The ‘source code’ is the blueprint of how each CryptoPhone operates, and computer programmers can read this code. Cryptography/security is a fine art, and one simple error can introduce a serious flaw into the product. Customers of communication security devices have always had to fear not only programming errors, but also so-called “back doors”. Such a back door would allow certain people to listen into encrypted calls at any time, for instance by revealing (part of) the cryptographic key during the call.
Introducing a back door into a crypto system does not even require active cooperation of the manufacturer of the equipment. All it takes is one bribed programmer to compromise an entire product.
We prevent this by allowing anyone to review our source code. And even if you do not understand the source code yourself, you may find some comfort in knowing that there is a large academic community that likes a challenge, and will try to tackle our product. So any back door or programming error can (and will!) be found by eager students or security experts. Of course we tried our very best to write the code as well as we know how to. On top of this we have asked some of the world’s leading security consultants to look at critical parts of it. The conclusions of these ongoing evaluations are publicly accessible. So in theory you would not need to trust us at all, because you could verify everything yourself. This public review process is also the only reliable method for us to make sure that we are the only ones paying our developers ;-).
Why are you the only vendor offering the source code for review to anybody?
We can only assume that other vendors have something to hide. They might be afraid of competition and want to protect so called “trade secrets”. The nice thing about our products is that we have no (trade) secrets, and invite everyone to make interoperable products based on the published protocol. We believe in standards that are open for anybody to join – as long as they go and implement their own product and do not steal from our published source.
Some manufacturers of cryptographic equipment that are also currently in the business of selling secure mobile phones, have a track record of hidden cooperation with intelligence agencies and interested private parties. Some of them are not even using publicly scrutinized and standardized crypto algorithms (like Diffie-Hellman, SHA256, AES and Twofish that we use), but “proprietary” encryption methods that are not available for public evaluation. Several “proprietary” crypto-algorithms that were not subject to public review have been shown to be easily breakable in the past, like the COMP128 algorithm that is in use in many GSM networks for authentication, so the “proprietary crypto” approach has to be regarded as very risky. GSMK CryptoPhones contain only algorithms that are published, well known and thoroughly reviewed by the academic cryptography community.

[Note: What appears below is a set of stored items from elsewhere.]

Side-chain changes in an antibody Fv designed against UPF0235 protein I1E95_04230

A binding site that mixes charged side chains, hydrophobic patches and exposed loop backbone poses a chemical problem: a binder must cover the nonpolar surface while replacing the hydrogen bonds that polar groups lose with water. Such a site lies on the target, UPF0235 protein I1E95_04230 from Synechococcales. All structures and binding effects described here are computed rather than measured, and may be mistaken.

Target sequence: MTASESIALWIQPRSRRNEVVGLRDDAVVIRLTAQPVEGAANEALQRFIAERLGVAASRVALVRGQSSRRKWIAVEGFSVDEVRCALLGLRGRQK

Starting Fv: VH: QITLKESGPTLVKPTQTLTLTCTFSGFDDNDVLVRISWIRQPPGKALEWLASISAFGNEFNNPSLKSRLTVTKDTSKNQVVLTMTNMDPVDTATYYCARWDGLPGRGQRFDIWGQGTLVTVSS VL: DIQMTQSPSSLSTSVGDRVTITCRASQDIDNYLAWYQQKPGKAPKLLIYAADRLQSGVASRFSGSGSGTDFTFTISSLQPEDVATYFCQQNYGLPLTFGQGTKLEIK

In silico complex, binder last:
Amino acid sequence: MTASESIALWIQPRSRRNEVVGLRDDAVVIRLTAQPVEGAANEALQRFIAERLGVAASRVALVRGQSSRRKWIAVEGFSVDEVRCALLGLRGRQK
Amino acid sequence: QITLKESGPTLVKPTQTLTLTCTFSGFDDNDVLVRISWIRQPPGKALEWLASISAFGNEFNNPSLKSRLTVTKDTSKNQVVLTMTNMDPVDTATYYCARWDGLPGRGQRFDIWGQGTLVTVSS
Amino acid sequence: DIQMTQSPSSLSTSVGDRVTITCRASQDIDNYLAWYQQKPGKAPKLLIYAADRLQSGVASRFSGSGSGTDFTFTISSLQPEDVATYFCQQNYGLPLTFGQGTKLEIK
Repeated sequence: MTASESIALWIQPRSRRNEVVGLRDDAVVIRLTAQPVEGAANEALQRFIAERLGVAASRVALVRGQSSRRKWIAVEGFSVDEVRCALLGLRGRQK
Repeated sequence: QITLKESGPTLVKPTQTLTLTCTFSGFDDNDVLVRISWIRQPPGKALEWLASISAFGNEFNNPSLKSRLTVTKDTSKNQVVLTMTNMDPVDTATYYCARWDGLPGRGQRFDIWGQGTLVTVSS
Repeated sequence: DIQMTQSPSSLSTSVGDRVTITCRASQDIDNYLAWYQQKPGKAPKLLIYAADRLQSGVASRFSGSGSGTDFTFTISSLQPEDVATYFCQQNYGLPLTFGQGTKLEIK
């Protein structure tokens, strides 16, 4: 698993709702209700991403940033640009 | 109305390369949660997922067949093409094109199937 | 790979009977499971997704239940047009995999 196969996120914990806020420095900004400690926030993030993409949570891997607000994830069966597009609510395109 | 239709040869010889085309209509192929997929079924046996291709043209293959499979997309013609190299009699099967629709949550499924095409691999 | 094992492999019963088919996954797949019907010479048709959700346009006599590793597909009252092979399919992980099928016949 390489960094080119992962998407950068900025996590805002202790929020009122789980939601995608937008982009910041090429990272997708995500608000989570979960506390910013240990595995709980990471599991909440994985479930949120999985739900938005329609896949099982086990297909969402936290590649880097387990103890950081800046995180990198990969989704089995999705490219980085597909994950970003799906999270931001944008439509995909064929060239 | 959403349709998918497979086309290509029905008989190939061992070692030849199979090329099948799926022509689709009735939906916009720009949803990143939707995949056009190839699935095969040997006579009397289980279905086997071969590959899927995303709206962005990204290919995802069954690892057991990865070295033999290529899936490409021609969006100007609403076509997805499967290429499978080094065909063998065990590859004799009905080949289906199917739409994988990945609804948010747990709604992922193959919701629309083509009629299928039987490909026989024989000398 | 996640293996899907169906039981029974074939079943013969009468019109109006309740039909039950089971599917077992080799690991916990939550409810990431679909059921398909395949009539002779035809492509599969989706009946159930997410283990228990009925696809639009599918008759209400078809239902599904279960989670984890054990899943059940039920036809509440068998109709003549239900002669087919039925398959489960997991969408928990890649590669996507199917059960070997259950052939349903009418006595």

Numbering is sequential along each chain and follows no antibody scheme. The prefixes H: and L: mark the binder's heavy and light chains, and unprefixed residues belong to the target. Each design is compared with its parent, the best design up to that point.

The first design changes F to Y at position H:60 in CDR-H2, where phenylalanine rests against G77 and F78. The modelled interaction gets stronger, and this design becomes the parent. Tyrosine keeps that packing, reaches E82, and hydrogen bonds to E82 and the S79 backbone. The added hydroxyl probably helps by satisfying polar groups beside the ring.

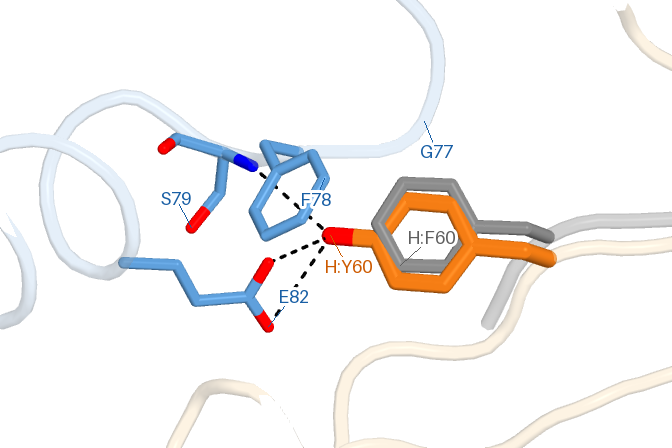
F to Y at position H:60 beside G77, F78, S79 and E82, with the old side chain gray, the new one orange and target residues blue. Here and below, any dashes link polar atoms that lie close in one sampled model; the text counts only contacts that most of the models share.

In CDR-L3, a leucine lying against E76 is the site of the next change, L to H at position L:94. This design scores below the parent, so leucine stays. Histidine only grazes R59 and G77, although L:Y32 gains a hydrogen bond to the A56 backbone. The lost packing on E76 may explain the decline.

How can I make sure that the firmware on my CryptoPhone is compiled from the same source that you publish and have reviewed?
We take a number of steps to ensure that you really get the correct firmware. The source code repository for all CryptoPhones is held on a computer that only our trusted developers can make changes to, and that is secured against physical access. After the security review by outside experts, but before each version of the firmware is released and used in the production of CryptoPhones, the source is compiled by a number of security experts who then publish the secure cryptographic SHA256-hash of the binary and of the source it is compiled from.